Все равно. Он испытал бессмертие. Теперь можно умереть. Сейчас он умрет. Он пережил главное в жизни. Все остальное – мелочи. Стихи? И стихи умрут. Пустяки. Кто-нибудь напишет – другой. Кто сказал, что за Пушкина никто не напишет? Слова бессильны. Недаром древние начинали со статуй… С того, что воссоздавали женщину в камне. Это стремление сохранить истинно бессмертное… Тело. Люди уйдут, слова отомрут. Только камни останутся… Тела, изваянные в камне. Странно – что они так чувствовали женское тело – эти бардаши-греки. Куницын рассказывал – все сплошь были мужеложцы. Все творцы нашей цивилизации. Целая философия – на этом… А как же тогда – Афродита? Он говорил, что они и мылись лишь раз в месяц (и то не всегда). Представить себе – как мог пахнуть такой солдат-Архилох! Или сам Сократ… А их Диотемы – музы женского пола, не подмывались, кажется, вообще – но лишь умащивались благовониями. Тоскливо. Они жили в городах, в которых нечистоты текли в желобах, прямо вдоль улиц, как в той татарской деревне, что встретилась на пути, когда… В городе Пафосе, на Кипре, где великий Пигмалион создал свою Галатею – дерьмо стекало прямо в источник Афродиты. О, пенорожденная – из какой пены ты вышла?
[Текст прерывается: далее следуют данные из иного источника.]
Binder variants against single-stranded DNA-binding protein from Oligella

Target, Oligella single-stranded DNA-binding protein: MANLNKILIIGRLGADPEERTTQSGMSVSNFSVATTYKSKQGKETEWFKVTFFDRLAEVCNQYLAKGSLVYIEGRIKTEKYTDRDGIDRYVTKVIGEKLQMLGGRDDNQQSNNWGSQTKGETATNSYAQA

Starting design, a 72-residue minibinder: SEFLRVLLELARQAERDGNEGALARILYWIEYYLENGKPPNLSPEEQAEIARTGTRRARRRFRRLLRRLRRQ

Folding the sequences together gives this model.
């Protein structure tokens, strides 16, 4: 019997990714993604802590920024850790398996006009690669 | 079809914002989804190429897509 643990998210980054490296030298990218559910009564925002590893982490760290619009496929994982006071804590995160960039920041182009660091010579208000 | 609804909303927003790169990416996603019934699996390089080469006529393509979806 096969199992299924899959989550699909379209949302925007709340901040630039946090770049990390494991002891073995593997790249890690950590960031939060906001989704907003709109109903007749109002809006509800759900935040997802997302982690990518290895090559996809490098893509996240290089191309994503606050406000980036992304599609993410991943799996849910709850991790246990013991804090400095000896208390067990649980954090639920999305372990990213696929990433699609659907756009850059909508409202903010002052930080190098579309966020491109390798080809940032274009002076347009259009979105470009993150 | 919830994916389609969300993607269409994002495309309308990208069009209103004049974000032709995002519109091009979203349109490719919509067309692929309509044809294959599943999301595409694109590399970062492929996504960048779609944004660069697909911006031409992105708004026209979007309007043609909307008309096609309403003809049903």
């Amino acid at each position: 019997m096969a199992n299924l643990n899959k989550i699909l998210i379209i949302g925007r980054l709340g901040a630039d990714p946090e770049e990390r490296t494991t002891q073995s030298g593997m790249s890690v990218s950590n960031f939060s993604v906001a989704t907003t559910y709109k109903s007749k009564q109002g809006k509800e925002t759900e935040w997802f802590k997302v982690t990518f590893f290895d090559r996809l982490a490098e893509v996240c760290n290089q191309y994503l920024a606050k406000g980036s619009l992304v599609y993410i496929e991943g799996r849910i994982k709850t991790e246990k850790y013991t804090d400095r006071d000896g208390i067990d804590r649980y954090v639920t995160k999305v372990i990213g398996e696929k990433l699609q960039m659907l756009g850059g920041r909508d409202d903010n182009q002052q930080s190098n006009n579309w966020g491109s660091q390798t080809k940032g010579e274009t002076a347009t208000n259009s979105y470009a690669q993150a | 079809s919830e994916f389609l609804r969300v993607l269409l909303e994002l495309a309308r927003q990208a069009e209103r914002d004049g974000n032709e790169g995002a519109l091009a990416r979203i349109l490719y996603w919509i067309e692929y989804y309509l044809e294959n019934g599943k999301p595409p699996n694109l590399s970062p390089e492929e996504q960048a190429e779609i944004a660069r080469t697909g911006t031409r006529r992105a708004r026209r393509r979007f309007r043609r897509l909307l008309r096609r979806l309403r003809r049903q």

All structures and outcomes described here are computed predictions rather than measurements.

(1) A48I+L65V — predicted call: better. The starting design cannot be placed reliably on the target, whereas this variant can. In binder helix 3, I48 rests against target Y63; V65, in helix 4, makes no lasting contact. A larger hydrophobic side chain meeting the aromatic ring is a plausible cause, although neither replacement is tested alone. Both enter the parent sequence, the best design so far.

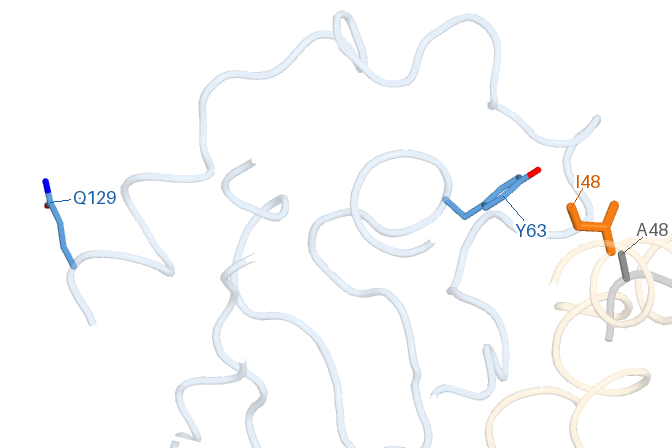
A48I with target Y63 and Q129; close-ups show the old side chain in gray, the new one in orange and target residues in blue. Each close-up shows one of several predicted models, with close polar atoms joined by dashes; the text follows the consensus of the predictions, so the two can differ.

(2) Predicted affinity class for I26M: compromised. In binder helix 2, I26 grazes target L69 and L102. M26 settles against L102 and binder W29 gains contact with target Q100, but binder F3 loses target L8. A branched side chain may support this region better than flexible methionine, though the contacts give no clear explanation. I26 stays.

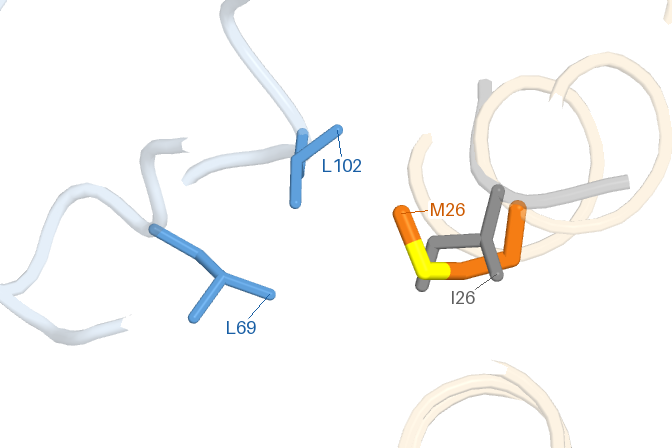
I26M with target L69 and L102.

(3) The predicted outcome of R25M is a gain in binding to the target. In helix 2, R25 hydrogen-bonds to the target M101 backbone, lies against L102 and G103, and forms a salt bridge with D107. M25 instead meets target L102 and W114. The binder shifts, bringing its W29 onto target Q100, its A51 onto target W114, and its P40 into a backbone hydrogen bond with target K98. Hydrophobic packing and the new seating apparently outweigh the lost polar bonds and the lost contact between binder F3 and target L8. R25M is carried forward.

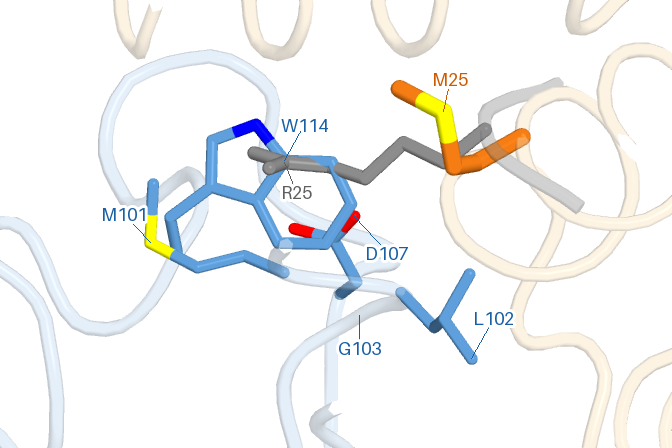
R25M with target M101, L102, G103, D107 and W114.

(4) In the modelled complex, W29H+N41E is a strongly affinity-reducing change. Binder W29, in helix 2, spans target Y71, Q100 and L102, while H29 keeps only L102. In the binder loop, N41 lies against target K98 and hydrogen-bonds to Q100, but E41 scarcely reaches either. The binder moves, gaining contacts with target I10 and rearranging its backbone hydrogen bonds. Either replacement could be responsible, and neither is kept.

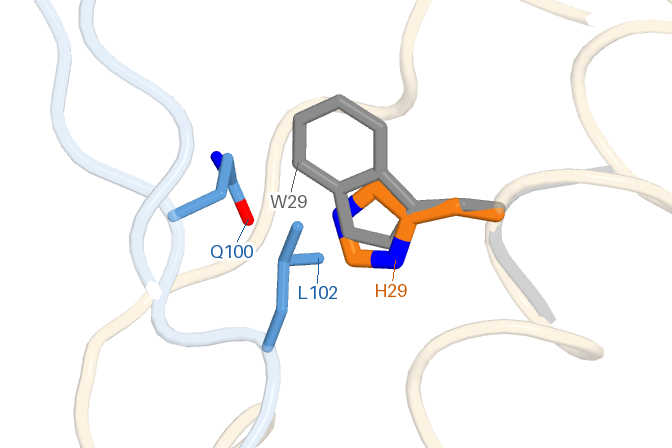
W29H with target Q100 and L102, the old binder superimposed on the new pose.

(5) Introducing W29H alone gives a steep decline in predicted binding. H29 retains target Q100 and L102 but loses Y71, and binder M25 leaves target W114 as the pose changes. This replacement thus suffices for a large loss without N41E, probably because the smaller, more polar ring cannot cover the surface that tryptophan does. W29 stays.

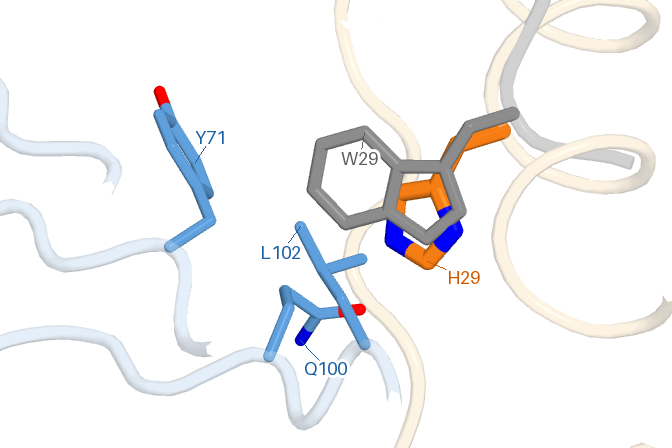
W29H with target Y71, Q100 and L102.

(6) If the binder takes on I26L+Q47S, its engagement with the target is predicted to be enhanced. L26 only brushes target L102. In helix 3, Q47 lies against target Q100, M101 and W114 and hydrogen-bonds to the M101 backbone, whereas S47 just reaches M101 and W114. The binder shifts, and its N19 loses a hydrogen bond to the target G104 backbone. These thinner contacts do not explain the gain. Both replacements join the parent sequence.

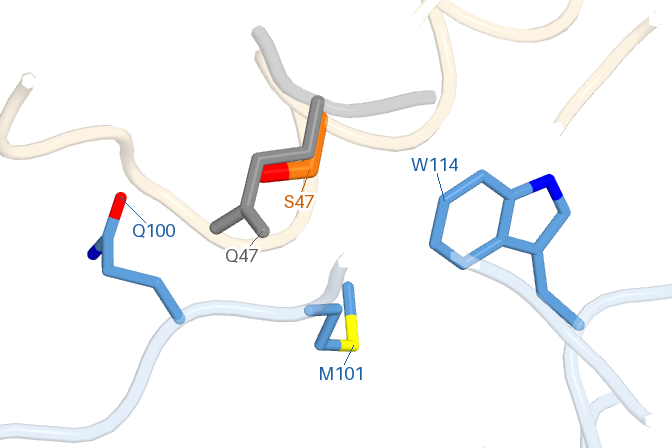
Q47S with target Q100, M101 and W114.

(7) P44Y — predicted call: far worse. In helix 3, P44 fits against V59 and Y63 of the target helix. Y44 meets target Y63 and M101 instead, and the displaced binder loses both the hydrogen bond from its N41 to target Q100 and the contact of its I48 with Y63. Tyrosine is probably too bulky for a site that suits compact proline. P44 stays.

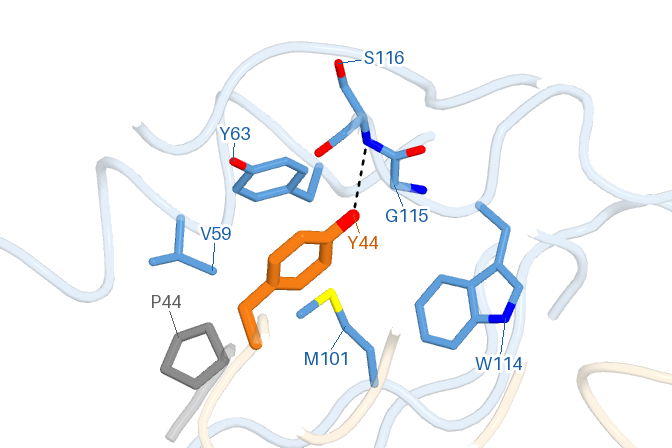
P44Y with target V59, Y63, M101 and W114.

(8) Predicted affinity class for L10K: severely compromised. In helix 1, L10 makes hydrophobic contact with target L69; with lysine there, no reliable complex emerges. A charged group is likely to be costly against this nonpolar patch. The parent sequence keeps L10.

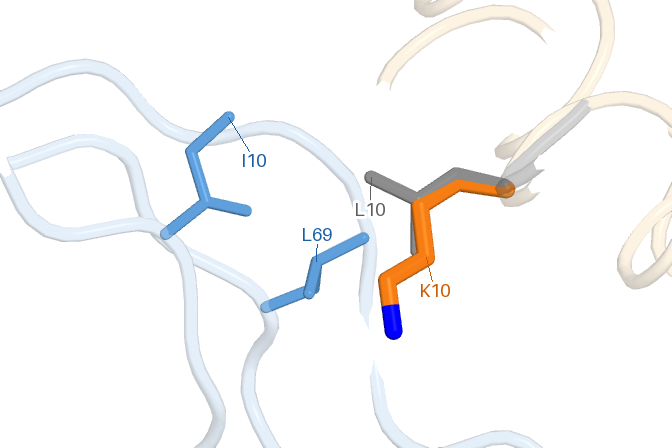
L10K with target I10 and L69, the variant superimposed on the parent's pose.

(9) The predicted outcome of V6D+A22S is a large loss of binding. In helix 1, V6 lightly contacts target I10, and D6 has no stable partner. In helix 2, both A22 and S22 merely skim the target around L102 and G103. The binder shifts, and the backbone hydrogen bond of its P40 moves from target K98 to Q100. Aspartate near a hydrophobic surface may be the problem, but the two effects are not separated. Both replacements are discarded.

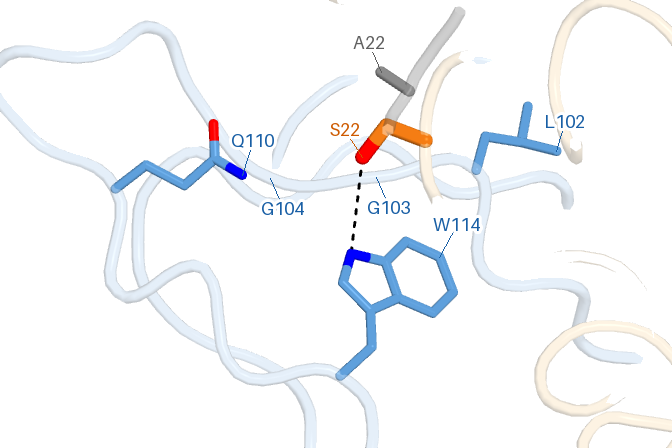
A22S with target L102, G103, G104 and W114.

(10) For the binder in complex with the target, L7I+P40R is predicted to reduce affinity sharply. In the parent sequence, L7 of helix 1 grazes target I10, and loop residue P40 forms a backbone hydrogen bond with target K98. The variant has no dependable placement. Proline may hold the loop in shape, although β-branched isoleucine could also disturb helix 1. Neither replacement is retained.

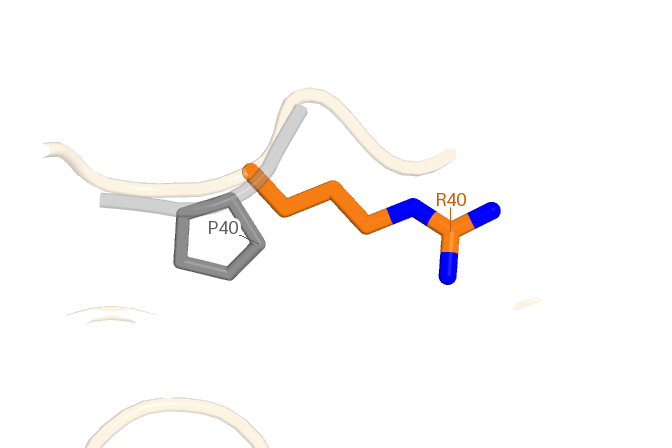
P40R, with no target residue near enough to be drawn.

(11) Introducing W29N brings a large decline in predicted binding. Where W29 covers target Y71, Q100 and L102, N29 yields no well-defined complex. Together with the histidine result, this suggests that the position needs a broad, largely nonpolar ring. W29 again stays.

Как-то, поздним утром, сходя с коня и понимая, что опять опоздал к завтраку – Александр опустил повинные очи долу и увидел… Что ноги коня – все мокрые, волоски послиплись, и чего к ним только не наприлипало: желтые травинки, мелкие жухлые листики, сырые комья темной грязи… Осень! Он и не заметил. Солнце над ним стояло несветлое и нетеплое. Растекшееся – как деревенская баба. Вдалеке стая птиц медленно разворачивалась, уплывая на юг. – Кто-то летел на юг – и только ему воспретила судьба. Изгнанник Рая?.. Он оглядел ноги коня, свои сапоги – тоже в осеннем убранстве. Ноги коня – сапоги, ноги коня…
Из Одессы, хоть плачь! Ни строчечки, ни письма! Сердце вести просит!.. Единственная молитва, которая стоит того, – это молитва о любви. Он не зря стал писать роман о любви.
И вовсе не о любви токмо… О любви и смерти – так точнее!
Эти тригорские дуры, верно, будут уверены – что, сидя здесь, он пишет роман с них! В самом деле… и мать есть, и няня. И барышни… каждая из которых могла бы сойти за Татьяну, либо Ольгу. Что с того, что он придумал их там, где их и в помине не было?
Он снова стал бывать в Тригорском, чем очень обрадовал – и сестру, и всех тамошних. «А то, мой брат, суди ты сам – Два раза заглянул – а там, – уж к ним и носу не покажешь…» Смешная штука – жизнь! Стихи так легко вторгаются в нее и мешаются с ней. Не успел сочинить фразу – и она уже живет своей жизнью – и вдруг оказывается, что она и есть жизнь.